亓弋愣了愣,旋即像是刚反应过来,这种对自己是「常识」的东西,对不曾接触过的人来说确实比较难懂,他解释道:「缅甸人有名无姓。年轻女性被称为『玛』,成家后的女性则被称为『杜』;年轻男性称『貌』,对平辈称『郭』,而对于年长者或是地位高的男性,则尊称『吴』。张聪他妈真正的名字就是妙,无论是杜妙还是玛妙都只是称呼而已。」
海同深:「原来如此。那杜妙现在还活着吗?」
「活着,现在在dk势力范围内的疗养院中。

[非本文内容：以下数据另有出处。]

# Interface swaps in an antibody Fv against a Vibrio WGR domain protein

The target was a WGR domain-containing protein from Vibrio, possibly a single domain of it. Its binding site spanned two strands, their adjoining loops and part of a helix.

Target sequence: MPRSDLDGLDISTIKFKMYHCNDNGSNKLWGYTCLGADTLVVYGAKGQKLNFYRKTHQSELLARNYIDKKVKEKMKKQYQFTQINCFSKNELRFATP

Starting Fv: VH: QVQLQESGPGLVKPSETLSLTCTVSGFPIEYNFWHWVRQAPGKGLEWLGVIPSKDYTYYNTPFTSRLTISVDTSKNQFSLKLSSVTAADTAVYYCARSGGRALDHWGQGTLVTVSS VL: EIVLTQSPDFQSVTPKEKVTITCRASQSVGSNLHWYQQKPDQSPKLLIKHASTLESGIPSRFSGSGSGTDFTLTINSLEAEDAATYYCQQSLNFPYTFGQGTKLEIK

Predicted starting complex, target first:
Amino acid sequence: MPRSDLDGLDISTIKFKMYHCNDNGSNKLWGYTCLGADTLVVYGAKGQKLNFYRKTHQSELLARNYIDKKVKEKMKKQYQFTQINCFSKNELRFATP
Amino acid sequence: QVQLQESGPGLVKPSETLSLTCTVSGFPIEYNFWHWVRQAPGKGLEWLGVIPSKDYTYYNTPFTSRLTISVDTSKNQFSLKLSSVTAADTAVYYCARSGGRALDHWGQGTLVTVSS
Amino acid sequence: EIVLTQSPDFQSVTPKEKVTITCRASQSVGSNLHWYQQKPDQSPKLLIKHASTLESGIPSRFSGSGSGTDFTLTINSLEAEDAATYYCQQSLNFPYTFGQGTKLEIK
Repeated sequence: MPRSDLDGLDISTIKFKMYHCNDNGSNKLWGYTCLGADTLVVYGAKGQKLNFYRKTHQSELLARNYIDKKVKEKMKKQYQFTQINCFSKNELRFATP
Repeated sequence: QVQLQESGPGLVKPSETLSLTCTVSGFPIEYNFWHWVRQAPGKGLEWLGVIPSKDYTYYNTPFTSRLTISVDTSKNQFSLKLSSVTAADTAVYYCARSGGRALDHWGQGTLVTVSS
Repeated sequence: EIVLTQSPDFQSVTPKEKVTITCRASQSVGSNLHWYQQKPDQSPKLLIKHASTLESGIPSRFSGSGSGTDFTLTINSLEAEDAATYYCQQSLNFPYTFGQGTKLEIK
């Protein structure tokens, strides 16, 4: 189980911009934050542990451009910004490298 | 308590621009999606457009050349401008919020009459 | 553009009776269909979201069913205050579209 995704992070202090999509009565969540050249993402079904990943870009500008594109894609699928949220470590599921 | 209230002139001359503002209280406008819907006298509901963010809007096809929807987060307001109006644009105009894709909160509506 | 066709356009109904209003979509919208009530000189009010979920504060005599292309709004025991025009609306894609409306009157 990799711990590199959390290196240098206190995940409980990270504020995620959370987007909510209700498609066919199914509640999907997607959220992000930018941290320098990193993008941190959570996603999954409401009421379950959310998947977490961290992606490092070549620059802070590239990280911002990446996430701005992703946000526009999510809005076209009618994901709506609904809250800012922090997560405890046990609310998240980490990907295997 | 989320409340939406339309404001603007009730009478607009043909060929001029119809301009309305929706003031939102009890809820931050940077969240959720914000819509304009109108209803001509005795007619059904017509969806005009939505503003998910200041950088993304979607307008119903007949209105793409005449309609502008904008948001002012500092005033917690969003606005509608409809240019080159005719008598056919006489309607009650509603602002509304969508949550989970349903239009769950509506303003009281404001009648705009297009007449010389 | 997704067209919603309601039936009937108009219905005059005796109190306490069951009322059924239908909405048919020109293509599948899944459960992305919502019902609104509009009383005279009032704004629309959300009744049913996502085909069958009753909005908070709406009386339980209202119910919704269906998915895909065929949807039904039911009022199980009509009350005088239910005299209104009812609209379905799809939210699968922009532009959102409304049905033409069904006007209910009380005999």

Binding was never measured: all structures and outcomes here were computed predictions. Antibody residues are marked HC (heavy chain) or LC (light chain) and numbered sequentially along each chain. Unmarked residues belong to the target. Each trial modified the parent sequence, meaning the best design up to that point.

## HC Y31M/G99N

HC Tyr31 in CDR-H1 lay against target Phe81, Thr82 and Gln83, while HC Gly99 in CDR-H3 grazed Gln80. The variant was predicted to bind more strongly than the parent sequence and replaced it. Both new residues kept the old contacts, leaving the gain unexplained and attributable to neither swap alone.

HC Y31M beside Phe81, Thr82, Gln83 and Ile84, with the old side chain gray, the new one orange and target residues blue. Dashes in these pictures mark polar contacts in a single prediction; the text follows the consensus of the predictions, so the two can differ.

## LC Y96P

」
海同深问:「你怎么会对那边的事情知道得这么清楚?你说你在南方待了好多年,是在遥城?」
亓弋没有回答,直直地看向海同深。海同深挑了下眉:「知道了,这是不能问的。那我换个问题,接下来你打算怎么审张聪?」
亓弋:「缅北那边调查起来太慢,我还是想从国内入手,我想去见见当年负责审讯张聪的警察,还有这些年负责张聪的狱警。我总觉得张聪这一出来就杀人的行为有点儿不大对劲。」